Pardew and Wenger have clashed in the past, although never on quite the scale of the Newcastle manager’s head-butt on David Meyler in March which earned him a seven-game ban. This evening’s match at the Emirates is Pardew’s first game back, and Wenger expects a changed character.

“He will try to control himself much more,” the Arsenal manager said yesterday. The design of the Emirates, though, makes confrontation especially unlikely.

“At the Emirates we had no incidents because the distance between the two managers is big,” Wenger explained. “Sometimes you get upset because you hear what the other manager is saying and you go, ‘What is he doing, why is he talking to the referee and the fourth official?’ At Liverpool, Chelsea, Spurs, you basically are very close.”

Wenger admitted, though, that he sometimes sits down more than he used to if he fears that he is having “a negative influence” on his players or if his presence is putting them off.

“When you get up there you know you’re tensed,” he said. “I try to sit down when I feel I am in a negative mood, because then on the touchline you can become a handicap.”
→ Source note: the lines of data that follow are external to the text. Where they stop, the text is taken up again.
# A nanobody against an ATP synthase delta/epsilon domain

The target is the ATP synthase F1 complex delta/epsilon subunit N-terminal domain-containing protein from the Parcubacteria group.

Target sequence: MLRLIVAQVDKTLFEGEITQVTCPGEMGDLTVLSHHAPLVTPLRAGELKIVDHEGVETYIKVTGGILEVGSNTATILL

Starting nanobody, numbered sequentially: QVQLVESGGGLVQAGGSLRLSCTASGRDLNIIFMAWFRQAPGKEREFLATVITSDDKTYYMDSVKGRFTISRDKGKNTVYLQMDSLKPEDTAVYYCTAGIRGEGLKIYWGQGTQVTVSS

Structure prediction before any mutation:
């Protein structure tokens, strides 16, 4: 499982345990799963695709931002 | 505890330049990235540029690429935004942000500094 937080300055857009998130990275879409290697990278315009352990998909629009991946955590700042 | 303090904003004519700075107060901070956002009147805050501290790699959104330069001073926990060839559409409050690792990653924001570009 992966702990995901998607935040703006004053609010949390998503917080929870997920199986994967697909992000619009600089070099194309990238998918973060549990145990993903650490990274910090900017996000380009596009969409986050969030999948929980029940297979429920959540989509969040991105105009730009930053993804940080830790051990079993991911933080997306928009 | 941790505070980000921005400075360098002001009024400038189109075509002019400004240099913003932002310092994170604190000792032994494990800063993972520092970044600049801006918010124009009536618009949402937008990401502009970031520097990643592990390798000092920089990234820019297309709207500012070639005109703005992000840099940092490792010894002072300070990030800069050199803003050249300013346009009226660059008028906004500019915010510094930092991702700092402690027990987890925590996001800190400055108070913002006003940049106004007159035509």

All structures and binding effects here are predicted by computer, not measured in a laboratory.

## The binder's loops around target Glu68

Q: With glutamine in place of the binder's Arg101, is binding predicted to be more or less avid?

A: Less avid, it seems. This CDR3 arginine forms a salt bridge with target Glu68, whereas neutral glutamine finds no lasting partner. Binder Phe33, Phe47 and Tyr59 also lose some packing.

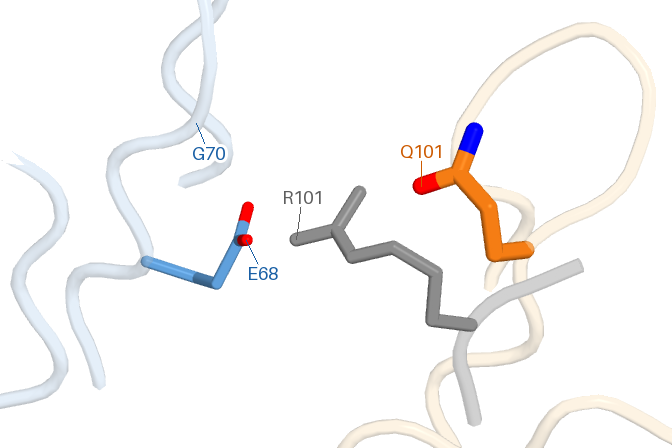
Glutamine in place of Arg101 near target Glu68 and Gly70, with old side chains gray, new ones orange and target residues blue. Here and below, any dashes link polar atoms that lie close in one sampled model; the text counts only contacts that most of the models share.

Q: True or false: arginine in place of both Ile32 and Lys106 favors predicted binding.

The tension at this stage of the season already has an impact. “It is linked as well with the period of the season. It’s easier to be calm in September than in March, because every game is kill or be killed. This period of the season you feel much more under pressure as a manager. Now, one, two, three games to go, you look at the table – at the bottom, at the top, everybody feels a bit that they are playing Russian roulette.”